Precision medicine is a method of identifying the phenotypes of patients who have less frequent responses to treatment or unique healthcare needs. Artificial intelligence (AI) is a powerful tool that can be used to generate information, reason, learn, and augment doctors' decision-making. Multidimensional biological data and AI approaches are necessary to decipher pathogenicity. This article will explore the ways in which AI can be used in modern medicine and provide a vision of the future. AI has the potential to automate some of the tasks of the diagnostic pathway, which could have far-reaching implications for clinical care and the health economy.
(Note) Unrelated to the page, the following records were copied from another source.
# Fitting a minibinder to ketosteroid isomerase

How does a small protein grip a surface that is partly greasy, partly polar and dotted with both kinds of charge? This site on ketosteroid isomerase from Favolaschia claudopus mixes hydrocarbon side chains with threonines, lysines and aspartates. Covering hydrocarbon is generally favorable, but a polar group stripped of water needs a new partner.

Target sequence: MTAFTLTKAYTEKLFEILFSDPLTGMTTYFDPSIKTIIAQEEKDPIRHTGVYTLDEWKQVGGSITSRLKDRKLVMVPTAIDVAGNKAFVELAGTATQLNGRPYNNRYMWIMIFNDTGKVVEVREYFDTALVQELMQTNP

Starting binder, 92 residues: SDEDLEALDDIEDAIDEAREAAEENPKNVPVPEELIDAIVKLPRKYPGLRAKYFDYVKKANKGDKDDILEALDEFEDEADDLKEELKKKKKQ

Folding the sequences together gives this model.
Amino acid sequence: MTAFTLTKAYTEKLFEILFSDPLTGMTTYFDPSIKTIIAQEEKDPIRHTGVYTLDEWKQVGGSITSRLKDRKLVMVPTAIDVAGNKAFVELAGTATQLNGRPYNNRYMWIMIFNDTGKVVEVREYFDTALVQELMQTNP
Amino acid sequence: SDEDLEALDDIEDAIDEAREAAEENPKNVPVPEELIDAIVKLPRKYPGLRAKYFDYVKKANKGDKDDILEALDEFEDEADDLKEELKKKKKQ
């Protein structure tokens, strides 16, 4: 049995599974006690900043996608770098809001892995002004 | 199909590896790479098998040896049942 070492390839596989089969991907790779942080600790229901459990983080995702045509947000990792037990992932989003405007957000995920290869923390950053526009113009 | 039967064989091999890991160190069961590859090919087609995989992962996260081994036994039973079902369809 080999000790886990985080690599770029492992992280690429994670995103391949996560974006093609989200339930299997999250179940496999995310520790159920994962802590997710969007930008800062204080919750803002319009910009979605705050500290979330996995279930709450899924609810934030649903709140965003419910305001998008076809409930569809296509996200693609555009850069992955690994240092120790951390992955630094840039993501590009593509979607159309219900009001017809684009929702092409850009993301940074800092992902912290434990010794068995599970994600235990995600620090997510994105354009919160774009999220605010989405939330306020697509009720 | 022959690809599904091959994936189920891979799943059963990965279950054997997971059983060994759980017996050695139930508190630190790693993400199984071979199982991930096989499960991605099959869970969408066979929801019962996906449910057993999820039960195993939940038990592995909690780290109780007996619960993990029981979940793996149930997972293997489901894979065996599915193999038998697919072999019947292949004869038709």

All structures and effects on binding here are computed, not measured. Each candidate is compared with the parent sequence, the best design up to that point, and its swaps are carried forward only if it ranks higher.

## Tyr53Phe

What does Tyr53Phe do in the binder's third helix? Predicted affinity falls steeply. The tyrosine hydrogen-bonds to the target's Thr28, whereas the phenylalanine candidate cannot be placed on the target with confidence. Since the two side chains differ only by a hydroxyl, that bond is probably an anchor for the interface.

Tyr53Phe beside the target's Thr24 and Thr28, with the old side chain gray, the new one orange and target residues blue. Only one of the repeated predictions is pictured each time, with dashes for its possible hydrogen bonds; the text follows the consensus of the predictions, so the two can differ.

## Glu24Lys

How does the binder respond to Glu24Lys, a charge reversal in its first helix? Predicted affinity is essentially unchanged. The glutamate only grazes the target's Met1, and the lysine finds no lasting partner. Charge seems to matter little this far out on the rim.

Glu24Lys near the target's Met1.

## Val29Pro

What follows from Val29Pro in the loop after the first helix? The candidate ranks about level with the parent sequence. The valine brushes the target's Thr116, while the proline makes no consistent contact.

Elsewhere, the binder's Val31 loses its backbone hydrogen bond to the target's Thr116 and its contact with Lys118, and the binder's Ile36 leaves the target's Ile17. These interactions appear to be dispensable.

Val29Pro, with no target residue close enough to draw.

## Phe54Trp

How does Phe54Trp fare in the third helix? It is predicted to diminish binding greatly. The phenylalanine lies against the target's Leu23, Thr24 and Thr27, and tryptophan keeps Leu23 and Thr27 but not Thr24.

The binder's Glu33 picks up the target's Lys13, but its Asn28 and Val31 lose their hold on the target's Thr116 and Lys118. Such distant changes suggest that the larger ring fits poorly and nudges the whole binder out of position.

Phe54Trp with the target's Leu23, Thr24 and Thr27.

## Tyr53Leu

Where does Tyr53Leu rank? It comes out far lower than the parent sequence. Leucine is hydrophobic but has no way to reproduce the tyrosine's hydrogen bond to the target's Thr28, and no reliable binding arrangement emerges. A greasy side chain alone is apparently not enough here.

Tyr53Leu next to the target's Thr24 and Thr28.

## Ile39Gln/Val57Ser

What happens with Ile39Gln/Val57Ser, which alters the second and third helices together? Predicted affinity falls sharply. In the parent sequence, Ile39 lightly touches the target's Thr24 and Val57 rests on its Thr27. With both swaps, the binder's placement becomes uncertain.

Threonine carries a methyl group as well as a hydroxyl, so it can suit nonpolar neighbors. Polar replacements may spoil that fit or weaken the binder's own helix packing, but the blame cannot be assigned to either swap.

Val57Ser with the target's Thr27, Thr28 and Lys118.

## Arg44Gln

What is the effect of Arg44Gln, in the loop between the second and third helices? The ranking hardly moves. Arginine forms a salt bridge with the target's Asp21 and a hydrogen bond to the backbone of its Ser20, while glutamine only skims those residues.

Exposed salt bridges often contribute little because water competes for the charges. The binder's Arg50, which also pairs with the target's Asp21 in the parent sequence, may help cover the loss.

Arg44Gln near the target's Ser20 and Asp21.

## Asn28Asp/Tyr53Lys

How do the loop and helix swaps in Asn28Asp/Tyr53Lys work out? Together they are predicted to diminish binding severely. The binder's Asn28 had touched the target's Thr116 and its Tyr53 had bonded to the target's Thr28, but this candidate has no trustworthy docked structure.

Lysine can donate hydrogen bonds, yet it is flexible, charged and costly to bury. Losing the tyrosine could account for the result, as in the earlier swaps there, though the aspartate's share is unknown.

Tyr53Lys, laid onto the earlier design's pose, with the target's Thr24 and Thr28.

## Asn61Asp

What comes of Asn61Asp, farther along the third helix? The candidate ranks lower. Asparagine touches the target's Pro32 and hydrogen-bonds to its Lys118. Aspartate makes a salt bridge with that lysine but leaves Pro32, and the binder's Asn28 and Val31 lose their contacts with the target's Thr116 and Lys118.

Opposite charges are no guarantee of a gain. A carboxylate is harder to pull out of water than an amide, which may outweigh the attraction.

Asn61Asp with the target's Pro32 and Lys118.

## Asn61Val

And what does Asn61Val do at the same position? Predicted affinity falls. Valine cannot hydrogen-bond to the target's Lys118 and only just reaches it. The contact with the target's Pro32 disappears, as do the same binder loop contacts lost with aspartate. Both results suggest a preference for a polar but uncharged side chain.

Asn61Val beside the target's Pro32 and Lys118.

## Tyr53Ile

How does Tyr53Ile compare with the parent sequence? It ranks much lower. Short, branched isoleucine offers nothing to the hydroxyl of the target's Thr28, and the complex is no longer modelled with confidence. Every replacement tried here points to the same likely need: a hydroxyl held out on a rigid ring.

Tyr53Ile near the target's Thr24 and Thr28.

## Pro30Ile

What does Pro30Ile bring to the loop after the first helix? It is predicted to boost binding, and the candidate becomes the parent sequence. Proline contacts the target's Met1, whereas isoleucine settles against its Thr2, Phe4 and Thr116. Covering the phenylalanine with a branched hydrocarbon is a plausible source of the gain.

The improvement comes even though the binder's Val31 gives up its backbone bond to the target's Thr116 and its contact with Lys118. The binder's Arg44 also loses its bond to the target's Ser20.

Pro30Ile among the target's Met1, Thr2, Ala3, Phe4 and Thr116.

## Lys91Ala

Investing in machine learning now will bring long-term benefits in terms of financial savings from precision medicine and improved population health. Eleven teams have reported promising results from applying AI to precision medicine. AI and machine learning can be used in medical chemistry and the validation of emerging drug targets. AI algorithms can also be used to address complex unsolved problems in neurodevelopmental disorders. The k-nearest neighbor (KNN) algorithm has been used in several scientific fields, including healthcare.
AI can make workflows more efficient and reliable, which is an important goal for personalized medicine. Using epilepsy as an example, this article will discuss how AI can be used to address complexity in NDDs. The genomic profile can add the sensitivity required by the AI algorithm to design a drug at the individual or subpopulation level. Frontline healthcare workers will need training on the strengths and limitations of AI, as well as how to interpret and translate knowledge derived from AI into information that is clinically meaningful for patients. AI algorithms use learning strategies based on classification or pattern recognition to input data in order to predict from future data sets. The application of AI in medicine is a rapidly growing area with great potential for improving healthcare services.